**Problem description**
How many lines of these entries include the string "meets"? State the number alone.

**Given information**
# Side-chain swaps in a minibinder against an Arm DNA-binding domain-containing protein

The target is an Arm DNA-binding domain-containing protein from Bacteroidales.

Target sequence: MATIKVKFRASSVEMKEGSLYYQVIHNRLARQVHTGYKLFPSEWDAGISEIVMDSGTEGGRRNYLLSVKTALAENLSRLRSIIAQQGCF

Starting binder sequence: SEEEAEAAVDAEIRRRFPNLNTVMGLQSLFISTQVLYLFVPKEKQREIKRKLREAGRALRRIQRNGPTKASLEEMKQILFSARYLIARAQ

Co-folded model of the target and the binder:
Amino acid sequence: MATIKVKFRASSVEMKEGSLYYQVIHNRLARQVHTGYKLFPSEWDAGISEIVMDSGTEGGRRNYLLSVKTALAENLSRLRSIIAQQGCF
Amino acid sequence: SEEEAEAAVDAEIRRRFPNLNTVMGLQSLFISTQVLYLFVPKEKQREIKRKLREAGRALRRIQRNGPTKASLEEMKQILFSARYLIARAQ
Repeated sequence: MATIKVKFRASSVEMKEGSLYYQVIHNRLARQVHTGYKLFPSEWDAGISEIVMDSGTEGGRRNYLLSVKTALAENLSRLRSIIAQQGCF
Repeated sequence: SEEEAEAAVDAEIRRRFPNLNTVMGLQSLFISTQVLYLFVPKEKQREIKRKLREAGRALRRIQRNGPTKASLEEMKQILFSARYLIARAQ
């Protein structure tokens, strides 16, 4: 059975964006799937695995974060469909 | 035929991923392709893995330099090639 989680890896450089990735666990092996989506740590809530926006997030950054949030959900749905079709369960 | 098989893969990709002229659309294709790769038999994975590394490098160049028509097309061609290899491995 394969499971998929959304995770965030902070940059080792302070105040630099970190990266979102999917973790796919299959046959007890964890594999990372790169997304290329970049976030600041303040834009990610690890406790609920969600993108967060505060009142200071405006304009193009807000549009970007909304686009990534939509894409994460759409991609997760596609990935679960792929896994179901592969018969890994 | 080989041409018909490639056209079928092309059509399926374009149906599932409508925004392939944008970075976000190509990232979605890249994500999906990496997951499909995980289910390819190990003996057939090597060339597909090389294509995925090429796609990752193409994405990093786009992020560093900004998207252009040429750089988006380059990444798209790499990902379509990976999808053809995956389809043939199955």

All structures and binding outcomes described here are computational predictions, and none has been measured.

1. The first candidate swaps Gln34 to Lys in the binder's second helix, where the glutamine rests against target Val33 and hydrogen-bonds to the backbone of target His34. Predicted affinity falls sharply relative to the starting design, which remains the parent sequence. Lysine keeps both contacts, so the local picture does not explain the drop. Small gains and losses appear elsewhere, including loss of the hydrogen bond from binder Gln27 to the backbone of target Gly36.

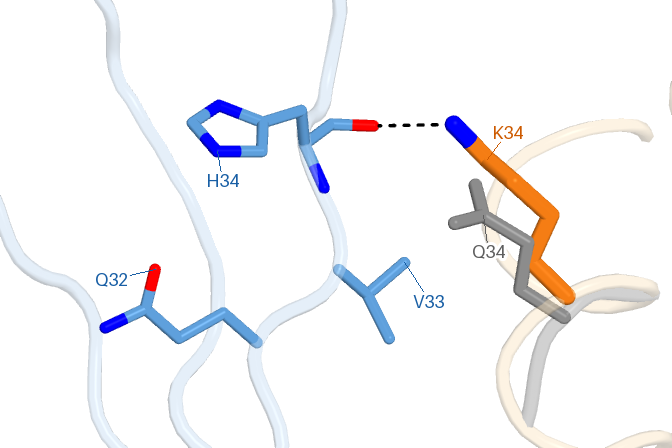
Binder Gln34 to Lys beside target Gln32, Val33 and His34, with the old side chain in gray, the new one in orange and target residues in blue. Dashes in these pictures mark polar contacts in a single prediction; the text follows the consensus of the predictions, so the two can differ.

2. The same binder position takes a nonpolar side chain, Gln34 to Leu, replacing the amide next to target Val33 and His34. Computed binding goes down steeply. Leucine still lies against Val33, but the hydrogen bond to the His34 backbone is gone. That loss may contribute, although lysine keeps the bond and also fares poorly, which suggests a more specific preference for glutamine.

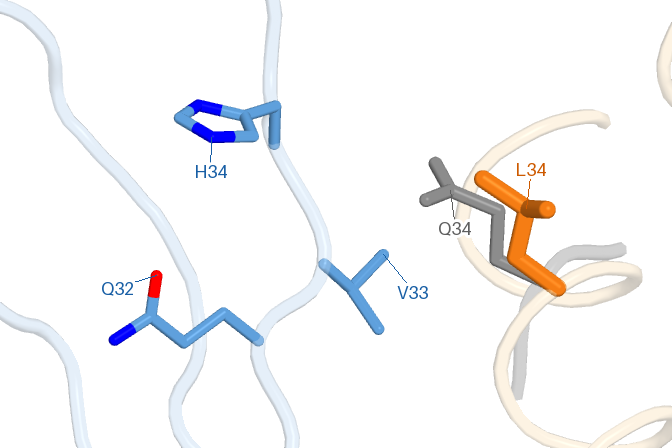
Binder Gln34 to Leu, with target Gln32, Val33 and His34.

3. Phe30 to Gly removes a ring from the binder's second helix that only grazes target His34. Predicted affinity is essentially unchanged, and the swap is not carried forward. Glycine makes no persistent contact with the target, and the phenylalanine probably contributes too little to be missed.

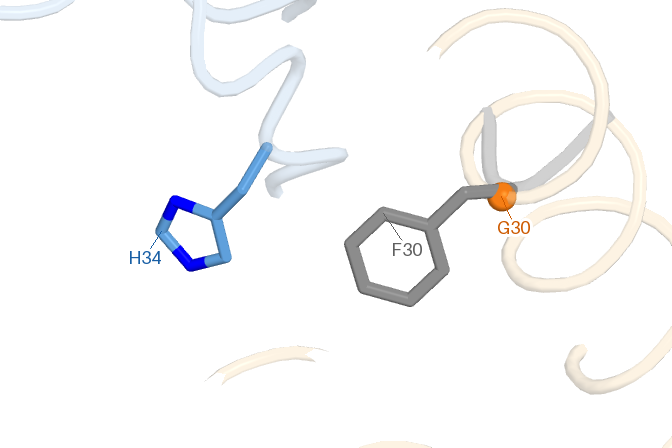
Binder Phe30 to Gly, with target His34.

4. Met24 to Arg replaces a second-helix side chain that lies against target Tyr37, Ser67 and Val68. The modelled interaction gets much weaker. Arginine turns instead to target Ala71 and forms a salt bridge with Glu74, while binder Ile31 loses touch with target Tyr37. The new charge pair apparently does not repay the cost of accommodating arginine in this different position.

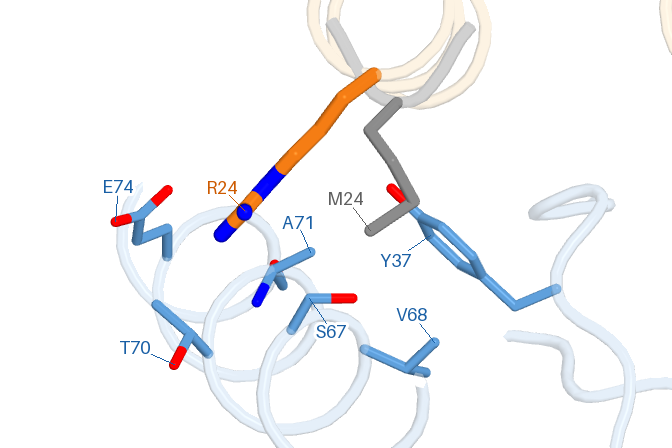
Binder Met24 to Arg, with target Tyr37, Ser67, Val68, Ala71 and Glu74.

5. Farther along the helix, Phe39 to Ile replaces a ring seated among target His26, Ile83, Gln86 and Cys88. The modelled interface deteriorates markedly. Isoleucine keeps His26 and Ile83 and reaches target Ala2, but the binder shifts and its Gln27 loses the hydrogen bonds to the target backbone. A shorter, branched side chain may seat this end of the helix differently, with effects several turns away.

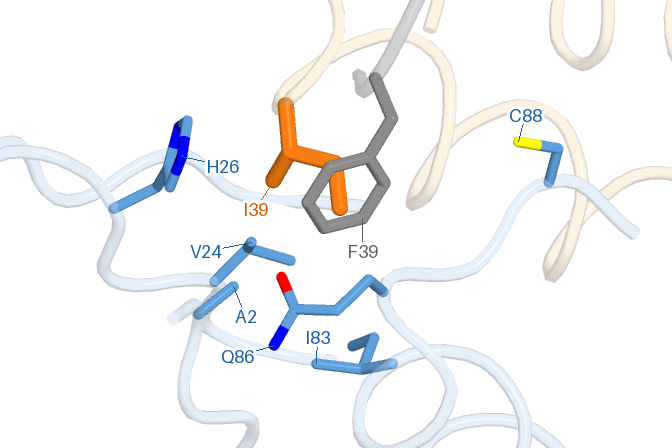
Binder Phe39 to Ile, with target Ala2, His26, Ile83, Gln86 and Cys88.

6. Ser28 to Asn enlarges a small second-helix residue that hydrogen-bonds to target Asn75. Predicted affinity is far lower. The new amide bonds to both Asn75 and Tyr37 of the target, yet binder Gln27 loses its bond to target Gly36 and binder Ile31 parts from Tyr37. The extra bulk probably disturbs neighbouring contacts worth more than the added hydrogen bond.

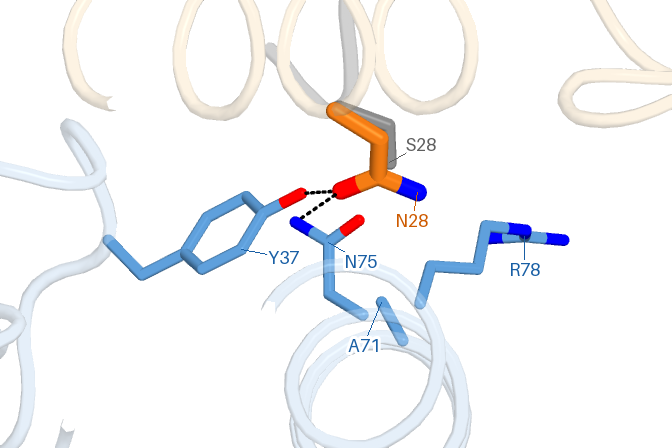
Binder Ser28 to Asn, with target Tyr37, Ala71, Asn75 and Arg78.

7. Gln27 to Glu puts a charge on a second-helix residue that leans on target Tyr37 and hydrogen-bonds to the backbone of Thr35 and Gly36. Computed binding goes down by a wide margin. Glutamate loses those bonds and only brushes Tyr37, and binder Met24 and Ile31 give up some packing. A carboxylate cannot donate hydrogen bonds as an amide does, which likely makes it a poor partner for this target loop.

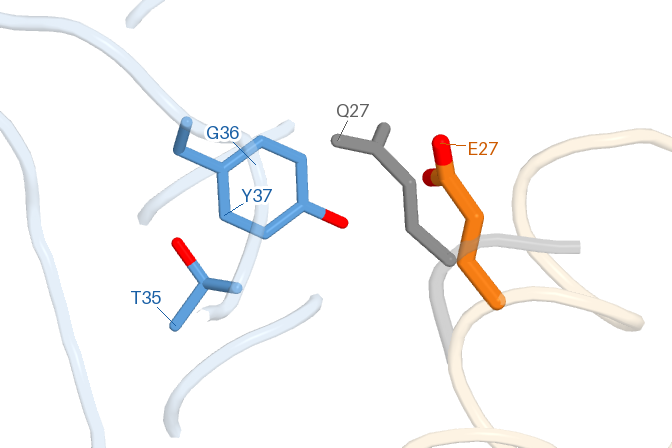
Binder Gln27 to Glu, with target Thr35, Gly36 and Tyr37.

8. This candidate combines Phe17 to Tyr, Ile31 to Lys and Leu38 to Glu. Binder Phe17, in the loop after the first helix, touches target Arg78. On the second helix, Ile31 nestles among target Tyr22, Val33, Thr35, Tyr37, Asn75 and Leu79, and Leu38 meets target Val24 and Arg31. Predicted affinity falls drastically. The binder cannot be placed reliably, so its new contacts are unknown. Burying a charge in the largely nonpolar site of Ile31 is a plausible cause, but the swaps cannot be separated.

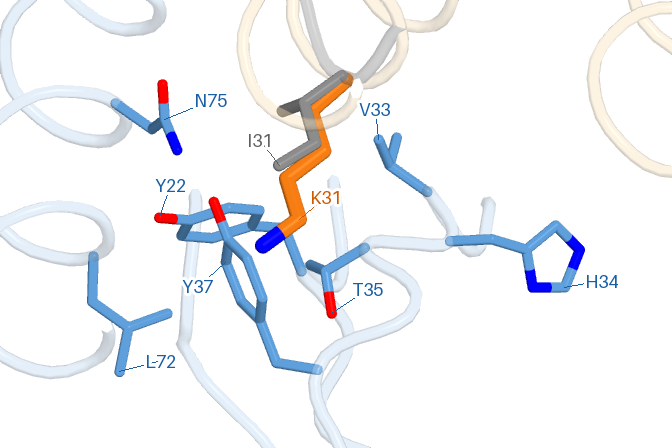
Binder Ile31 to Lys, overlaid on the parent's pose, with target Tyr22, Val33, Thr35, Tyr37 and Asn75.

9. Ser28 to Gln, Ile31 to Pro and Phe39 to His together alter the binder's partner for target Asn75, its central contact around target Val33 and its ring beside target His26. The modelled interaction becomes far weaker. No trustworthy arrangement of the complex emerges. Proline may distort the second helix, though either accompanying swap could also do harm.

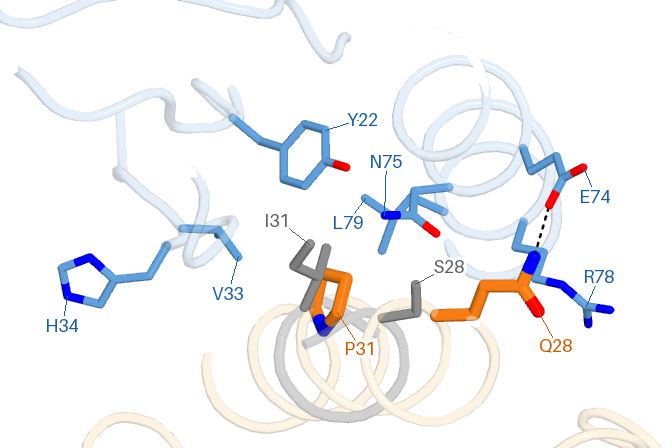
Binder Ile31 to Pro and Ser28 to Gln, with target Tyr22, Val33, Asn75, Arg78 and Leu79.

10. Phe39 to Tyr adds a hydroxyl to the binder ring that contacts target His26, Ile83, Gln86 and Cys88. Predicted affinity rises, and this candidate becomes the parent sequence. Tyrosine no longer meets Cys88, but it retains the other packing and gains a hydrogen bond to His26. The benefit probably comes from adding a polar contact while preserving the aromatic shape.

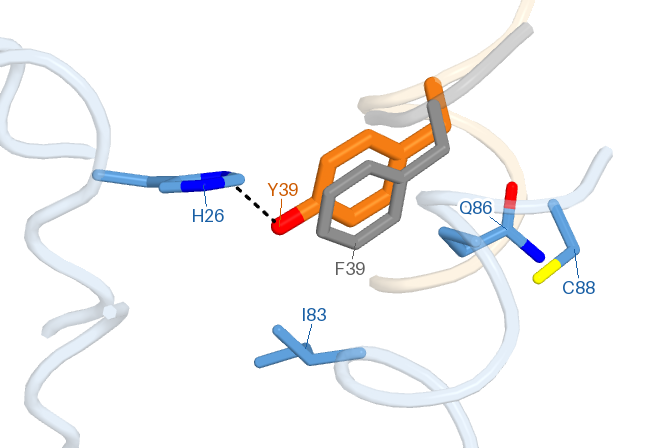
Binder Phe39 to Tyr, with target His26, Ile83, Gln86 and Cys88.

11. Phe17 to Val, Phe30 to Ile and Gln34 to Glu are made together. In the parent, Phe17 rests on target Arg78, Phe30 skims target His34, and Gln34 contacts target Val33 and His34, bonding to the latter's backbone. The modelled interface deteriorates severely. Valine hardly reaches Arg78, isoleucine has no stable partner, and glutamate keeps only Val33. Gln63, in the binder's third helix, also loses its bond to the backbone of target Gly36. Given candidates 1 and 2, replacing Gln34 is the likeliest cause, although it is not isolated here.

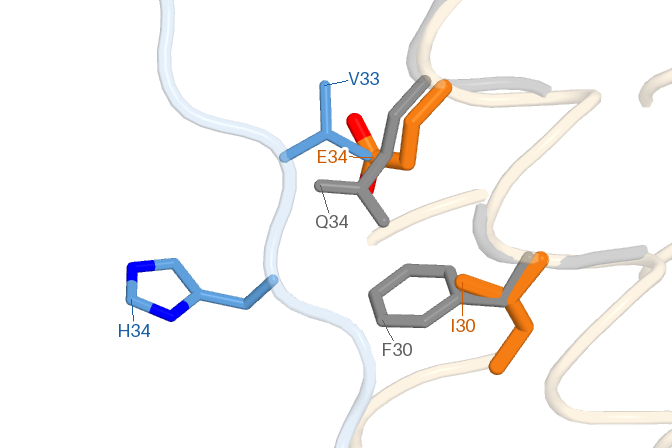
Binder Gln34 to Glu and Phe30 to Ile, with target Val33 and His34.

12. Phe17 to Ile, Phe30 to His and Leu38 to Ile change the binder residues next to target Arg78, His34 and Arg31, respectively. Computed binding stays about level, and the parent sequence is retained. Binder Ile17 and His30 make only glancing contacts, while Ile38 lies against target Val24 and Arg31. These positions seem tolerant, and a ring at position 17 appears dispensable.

**Your response**
2